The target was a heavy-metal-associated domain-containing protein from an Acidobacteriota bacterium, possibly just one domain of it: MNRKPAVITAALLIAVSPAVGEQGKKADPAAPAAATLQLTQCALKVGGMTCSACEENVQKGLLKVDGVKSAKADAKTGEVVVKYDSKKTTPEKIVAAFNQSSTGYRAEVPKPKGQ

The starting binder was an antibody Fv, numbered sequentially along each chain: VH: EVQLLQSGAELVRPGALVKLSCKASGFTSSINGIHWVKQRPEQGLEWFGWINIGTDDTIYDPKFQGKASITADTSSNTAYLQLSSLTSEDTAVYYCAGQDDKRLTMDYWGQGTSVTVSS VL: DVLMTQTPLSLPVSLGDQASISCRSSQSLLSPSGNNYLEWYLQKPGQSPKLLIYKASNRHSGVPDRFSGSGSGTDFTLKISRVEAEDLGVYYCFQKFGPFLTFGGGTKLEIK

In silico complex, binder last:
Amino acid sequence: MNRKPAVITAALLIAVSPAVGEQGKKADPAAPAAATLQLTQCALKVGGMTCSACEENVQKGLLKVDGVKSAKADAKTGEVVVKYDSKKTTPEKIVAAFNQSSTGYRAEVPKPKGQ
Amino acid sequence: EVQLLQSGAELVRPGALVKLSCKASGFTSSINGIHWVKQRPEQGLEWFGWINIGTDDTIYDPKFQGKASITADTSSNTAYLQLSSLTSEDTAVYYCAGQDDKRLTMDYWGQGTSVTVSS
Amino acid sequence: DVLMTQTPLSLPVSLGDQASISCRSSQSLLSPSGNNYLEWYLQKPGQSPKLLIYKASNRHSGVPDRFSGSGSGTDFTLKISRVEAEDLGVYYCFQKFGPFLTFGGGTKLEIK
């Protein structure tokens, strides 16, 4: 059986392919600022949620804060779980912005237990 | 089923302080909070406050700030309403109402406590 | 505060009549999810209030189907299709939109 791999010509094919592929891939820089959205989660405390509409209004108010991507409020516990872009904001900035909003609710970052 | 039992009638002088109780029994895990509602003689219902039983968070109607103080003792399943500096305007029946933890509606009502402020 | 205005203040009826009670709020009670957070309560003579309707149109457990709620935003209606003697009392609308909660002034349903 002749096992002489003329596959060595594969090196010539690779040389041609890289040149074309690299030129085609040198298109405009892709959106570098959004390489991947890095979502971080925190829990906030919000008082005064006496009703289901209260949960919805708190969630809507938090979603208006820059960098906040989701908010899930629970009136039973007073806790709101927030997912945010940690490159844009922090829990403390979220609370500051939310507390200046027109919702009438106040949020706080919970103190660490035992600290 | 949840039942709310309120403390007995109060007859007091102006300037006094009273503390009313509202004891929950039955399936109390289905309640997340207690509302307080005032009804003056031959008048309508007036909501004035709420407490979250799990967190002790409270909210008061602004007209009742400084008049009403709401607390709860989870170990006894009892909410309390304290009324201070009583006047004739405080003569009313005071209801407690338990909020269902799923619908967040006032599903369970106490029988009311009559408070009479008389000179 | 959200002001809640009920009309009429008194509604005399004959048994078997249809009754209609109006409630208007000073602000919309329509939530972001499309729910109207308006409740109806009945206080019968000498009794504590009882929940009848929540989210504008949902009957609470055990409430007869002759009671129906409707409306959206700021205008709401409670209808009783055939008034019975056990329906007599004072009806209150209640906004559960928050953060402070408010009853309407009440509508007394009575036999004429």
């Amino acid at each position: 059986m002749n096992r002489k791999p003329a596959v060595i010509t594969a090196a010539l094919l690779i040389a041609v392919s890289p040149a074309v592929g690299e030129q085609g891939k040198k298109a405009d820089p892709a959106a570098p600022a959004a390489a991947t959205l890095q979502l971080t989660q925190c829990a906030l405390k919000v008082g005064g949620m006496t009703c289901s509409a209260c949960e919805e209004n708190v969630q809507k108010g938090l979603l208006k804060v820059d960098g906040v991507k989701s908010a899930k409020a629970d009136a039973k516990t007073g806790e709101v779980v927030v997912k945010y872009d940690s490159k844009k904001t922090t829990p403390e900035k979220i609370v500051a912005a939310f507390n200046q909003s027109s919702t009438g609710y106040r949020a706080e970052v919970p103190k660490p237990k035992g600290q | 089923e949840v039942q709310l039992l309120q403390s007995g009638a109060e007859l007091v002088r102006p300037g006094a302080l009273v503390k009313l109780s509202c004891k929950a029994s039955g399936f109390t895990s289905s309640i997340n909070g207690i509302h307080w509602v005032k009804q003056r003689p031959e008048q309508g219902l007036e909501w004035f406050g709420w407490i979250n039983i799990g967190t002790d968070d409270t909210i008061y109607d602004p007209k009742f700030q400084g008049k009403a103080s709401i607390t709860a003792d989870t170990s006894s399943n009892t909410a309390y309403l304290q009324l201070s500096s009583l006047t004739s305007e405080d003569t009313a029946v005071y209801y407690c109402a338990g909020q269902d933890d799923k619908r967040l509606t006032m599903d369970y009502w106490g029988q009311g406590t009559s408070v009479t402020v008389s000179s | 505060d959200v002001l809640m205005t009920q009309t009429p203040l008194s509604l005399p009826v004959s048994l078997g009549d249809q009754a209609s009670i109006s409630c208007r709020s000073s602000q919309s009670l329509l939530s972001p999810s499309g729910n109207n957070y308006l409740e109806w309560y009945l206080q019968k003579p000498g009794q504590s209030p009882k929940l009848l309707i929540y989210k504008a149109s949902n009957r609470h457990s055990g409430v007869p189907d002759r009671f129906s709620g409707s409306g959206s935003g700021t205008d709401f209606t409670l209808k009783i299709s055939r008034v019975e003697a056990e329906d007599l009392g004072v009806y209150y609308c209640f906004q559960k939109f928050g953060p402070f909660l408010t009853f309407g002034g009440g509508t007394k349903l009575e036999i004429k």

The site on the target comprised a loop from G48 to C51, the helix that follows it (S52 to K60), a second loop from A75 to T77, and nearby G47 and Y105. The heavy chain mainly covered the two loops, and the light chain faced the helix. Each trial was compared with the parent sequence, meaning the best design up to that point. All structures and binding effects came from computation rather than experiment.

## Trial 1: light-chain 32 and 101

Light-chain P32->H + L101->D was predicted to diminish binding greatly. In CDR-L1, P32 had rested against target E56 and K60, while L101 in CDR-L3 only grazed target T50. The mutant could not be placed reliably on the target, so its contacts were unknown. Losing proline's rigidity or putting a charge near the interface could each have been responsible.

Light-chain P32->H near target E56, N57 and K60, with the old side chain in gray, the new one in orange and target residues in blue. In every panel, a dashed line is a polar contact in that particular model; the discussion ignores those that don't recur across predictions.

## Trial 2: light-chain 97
++++++
• **Exercise instructions**: Report how many lines in the data include the word "EVQLLQSGAELVRPGALVKLSCKASGFTSSINGIHWVKQRPEQGLEWFGWINIGTDDTIYDPKFQGKASITADTSSNTAYLQLSSLTSEDTAVYYCAGQDDKRLTMDYWGQGTSVTVSS", and give nothing but the count.

• **Reply to the task**: 2